Single by Lainey Wilson

from the album Whirlwind
- Released: May 20, 2024
- Genre: Country
- Length: 3:15
- Label: BBR
- Songwriters: Jason Nix; Paul Sikes; Driver Williams; Lainey Wilson;
- Producer: Jay Joyce

Lainey Wilson singles chronology
| "Go Home W U" (2024) | "Hang Tight Honey" (2024) | "4x4xU" (2024) |

Music video
- "Hang Tight Honey" on YouTube

= Hang Tight Honey =

"Hang Tight Honey" is a song recorded by American country music singer Lainey Wilson. It was released in May 2024 as the lead single from her fifth studio album, Whirlwind. It was written by Wilson, Jason Nix, Paul Sikes, and Driver Williams, and was produced by Jay Joyce.

==Background==
Lyrically, "Hang Tight Honey" was inspired by Wilson's life on the road as a touring performer yearning for home and spending time with her boyfriend, though the melody and beat are described as "infectious" and indicative of Wilson's live set. Wilson co-wrote the "countrified funk-rock hybrid" with Jason Nix, Paul Sikes, and Driver Williams. Wilson spoke on the single saying: "I've been runnin' the roads nonstop for a few years now and I ain't gonna lie to y'all, sometimes it can be tough being away from home that much. At the same time, remembering what 'home' is and the things that I get to do for the ones I love because of the work I put in is what keeps me going and makes it all worthwhile".

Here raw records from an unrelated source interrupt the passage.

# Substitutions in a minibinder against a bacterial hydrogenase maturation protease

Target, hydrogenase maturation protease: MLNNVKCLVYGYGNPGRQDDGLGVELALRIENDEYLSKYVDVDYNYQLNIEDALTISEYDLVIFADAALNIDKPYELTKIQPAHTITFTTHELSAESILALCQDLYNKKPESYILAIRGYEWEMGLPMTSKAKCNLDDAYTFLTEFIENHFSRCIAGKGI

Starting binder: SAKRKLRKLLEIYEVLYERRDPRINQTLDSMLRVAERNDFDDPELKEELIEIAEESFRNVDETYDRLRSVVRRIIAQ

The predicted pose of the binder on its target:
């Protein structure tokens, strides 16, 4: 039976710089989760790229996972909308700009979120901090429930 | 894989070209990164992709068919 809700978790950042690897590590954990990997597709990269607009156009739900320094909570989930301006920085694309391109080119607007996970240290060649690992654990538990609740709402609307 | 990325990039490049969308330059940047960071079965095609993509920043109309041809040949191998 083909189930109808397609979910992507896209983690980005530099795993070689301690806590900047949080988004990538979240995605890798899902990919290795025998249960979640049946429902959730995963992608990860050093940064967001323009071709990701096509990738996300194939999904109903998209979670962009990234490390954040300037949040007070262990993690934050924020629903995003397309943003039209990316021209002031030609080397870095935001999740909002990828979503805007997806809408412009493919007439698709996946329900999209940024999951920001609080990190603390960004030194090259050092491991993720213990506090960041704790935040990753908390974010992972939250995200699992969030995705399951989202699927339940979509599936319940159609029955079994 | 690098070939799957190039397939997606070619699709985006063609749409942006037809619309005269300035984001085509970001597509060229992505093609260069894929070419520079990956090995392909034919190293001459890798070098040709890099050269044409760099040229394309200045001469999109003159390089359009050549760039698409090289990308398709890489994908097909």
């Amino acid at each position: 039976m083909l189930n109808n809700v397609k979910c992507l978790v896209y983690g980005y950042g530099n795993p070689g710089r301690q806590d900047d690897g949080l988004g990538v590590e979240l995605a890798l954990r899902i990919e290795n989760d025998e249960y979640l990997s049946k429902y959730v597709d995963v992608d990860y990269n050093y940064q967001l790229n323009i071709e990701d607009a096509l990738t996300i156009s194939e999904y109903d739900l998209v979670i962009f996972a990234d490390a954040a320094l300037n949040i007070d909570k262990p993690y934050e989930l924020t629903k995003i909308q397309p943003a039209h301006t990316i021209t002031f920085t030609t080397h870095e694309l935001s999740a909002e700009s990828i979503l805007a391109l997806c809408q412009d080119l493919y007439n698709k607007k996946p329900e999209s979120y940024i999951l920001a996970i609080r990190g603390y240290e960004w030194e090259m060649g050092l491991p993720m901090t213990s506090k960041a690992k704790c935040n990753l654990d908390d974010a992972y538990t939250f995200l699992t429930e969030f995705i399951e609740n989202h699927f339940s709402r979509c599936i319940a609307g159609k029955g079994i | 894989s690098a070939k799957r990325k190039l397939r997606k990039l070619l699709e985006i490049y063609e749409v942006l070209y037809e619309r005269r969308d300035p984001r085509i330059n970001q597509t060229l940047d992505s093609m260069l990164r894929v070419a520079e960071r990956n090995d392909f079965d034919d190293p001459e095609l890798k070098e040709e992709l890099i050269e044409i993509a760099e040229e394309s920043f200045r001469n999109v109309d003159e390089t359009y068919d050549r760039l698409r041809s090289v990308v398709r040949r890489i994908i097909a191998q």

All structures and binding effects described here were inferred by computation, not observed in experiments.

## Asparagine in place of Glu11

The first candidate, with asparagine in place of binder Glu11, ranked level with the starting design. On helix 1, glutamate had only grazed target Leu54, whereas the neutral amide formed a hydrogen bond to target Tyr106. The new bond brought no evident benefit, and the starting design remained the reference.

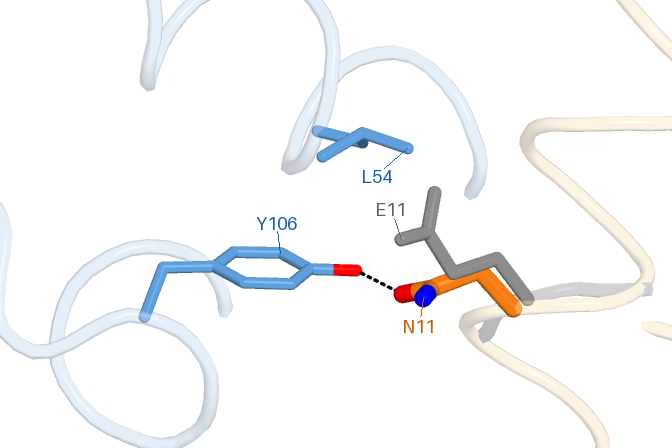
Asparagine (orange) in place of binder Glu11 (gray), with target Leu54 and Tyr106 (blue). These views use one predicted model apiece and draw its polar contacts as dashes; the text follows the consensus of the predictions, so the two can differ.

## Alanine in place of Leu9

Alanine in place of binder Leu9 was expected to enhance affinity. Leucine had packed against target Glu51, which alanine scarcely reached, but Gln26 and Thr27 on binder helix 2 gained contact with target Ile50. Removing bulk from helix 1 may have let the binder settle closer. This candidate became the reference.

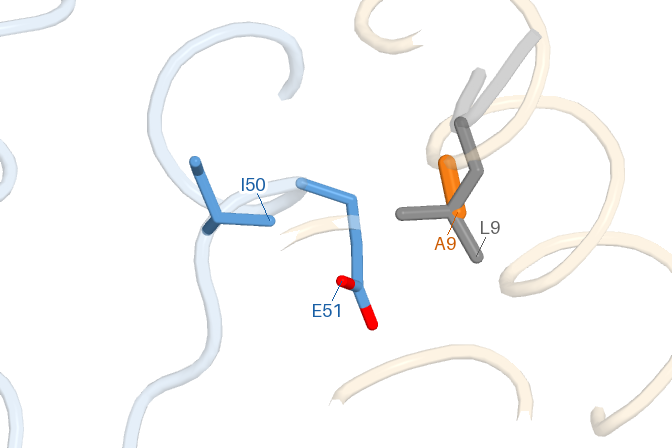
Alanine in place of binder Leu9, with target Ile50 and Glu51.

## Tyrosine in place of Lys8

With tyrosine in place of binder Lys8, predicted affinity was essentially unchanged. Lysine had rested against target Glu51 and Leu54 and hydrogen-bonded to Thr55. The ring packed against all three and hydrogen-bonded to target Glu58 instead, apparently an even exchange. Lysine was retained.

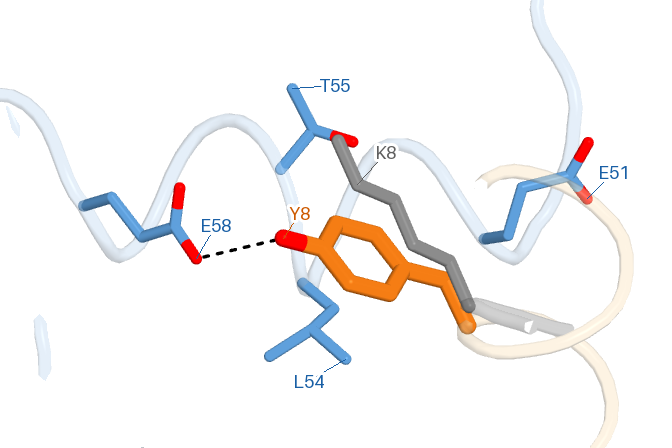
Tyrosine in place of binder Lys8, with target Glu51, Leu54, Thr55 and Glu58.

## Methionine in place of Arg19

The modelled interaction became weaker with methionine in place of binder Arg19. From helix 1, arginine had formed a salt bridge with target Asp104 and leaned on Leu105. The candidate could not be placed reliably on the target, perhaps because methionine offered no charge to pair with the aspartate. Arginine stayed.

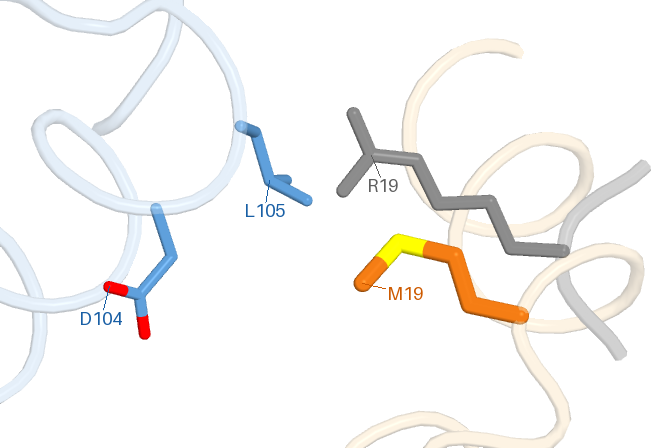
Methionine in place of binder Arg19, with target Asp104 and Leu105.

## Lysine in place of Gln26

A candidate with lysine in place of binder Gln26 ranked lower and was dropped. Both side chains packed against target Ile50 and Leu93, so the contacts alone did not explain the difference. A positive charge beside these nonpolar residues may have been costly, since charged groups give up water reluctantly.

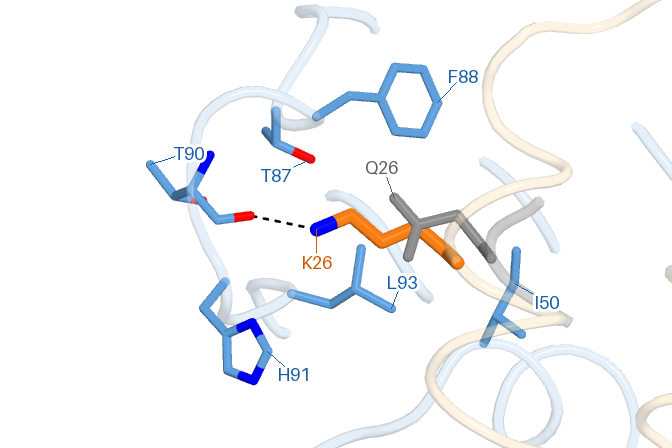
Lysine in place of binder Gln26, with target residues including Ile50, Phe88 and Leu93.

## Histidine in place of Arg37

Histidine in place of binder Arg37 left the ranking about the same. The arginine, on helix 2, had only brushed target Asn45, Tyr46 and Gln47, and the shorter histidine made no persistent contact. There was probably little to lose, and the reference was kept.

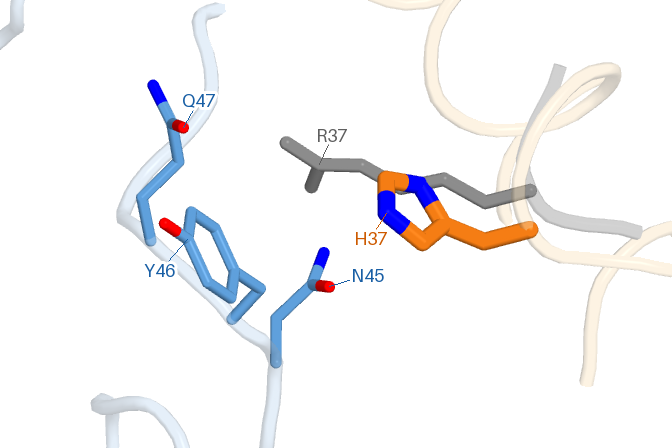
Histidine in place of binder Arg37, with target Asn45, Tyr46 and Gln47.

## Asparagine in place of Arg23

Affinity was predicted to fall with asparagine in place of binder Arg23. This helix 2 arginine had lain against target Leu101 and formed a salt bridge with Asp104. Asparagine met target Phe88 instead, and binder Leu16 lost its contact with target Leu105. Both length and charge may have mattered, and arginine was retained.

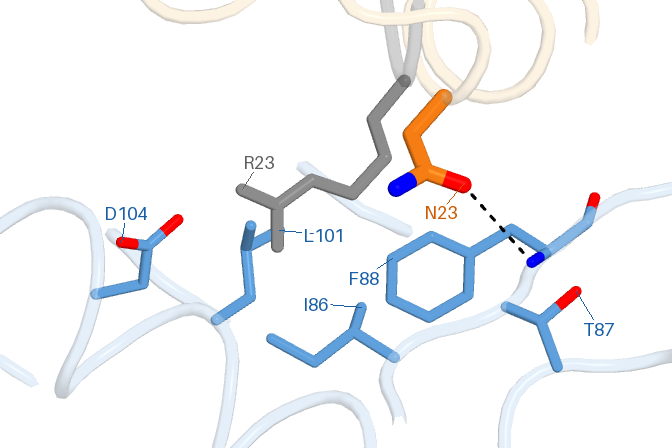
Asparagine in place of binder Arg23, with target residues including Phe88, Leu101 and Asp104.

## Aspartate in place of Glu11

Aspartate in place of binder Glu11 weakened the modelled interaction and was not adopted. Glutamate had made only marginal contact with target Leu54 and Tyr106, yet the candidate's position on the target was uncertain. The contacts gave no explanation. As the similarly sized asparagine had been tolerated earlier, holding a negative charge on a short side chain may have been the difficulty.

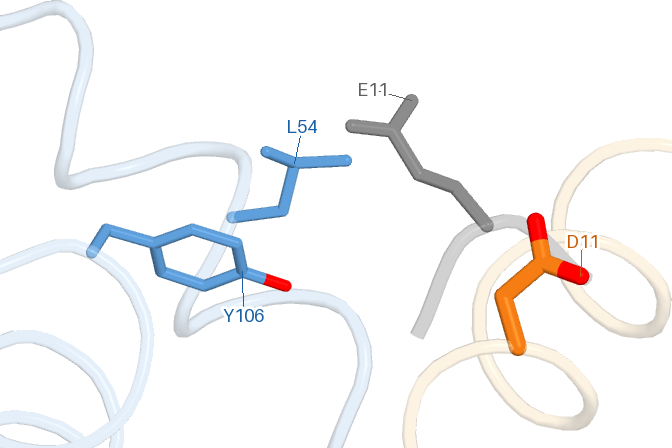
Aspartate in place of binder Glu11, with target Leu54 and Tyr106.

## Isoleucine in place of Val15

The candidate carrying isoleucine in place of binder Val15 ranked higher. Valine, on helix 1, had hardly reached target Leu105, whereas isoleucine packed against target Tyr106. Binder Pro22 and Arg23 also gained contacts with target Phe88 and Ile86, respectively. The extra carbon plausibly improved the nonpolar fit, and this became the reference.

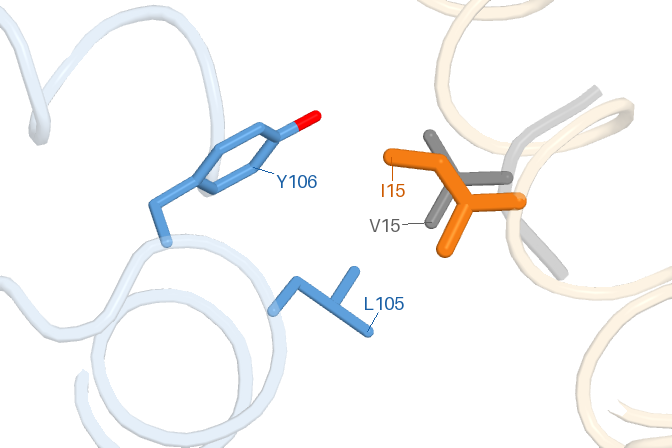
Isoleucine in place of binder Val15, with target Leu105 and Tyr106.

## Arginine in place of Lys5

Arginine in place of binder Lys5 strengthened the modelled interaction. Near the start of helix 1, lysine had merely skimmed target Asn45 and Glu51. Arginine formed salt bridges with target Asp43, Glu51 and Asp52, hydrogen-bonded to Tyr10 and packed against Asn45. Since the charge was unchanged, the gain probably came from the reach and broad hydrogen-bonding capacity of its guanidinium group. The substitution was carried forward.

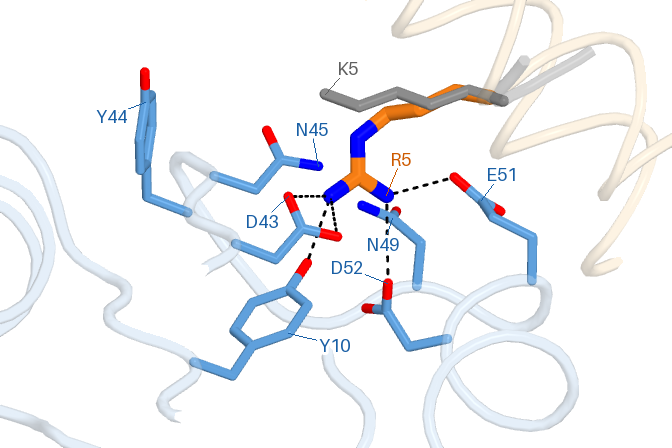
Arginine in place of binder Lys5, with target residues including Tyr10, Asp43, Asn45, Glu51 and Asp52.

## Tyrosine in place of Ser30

It follows promotional single, "Country's Cool Again", which was also included on Whirlwind and shares its name with her headlining tour that began May 31, 2024, in Nashville.

==Live performances==
Wilson debuted the song live, alongside a cover of "God Blessed Texas", when she opened the 59th Academy of Country Music Awards on May 16, 2024. Wilson performed the song live on the 25th-season finale of The Voice on May 21, 2024, with Reba McEntire surprising her with an invite to become a member of the Grand Ole Opry.

==Music video==
The music video for "Hang Tight Honey" was directed by Dano Cerny and premiered on July 3, 2024. In it, Wilson is shown in two distinct getups for a vintage variety TV show performance, with a 1960s-inspired pale blue pantsuit with high hair in one look, and Wilson's more traditional regalia of a cowboy hat and bell bottoms in the other. These scenes are interspersed with shots following Wilson and her band as they travel the country in her tour bus. The video ends with a "To Be Continued..." teaser, ahead of the July 4, 2024, premiere for the music video for "4x4xU", another promotional single from Whirlwind.

==Chart performance==
"Hang Tight Honey" debuted on the Billboard Country Airplay chart at number 23 in May 2024. "Hang Tight Honey" peaked at number 13 on the Billboard Country Airplay chart in July 2024, becoming Wilson's first single to miss the top 10 since her debut single "Dirty Looks". It was certified Gold by RIAA in 2026.

==Charts==

===Weekly charts===

Weekly chart performance for "Hang Tight Honey"
| Chart (2024) | Peak position |
|---|---|
| Canada Hot 100 (Billboard) | 81 |
| Canada Country (Billboard) | 3 |
| US Billboard Hot 100 | 61 |
| US Country Airplay (Billboard) | 13 |
| US Hot Country Songs (Billboard) | 19 |

===Year-end charts===

2024 year-end chart performance for "Hang Tight Honey"
| Chart (2024) | Position |
|---|---|
| US Country Airplay (Billboard) | 56 |
| US Hot Country Songs (Billboard) | 69 |

==Certifications==

Certifications for "Hang Tight Honey"
| Region | Certification | Certified units/sales |
| Canada (Music Canada) | Platinum | 80,000^{‡} |
| United States (RIAA) | Gold | 500,000^{‡} |
^{‡} Sales+streaming figures based on certification alone.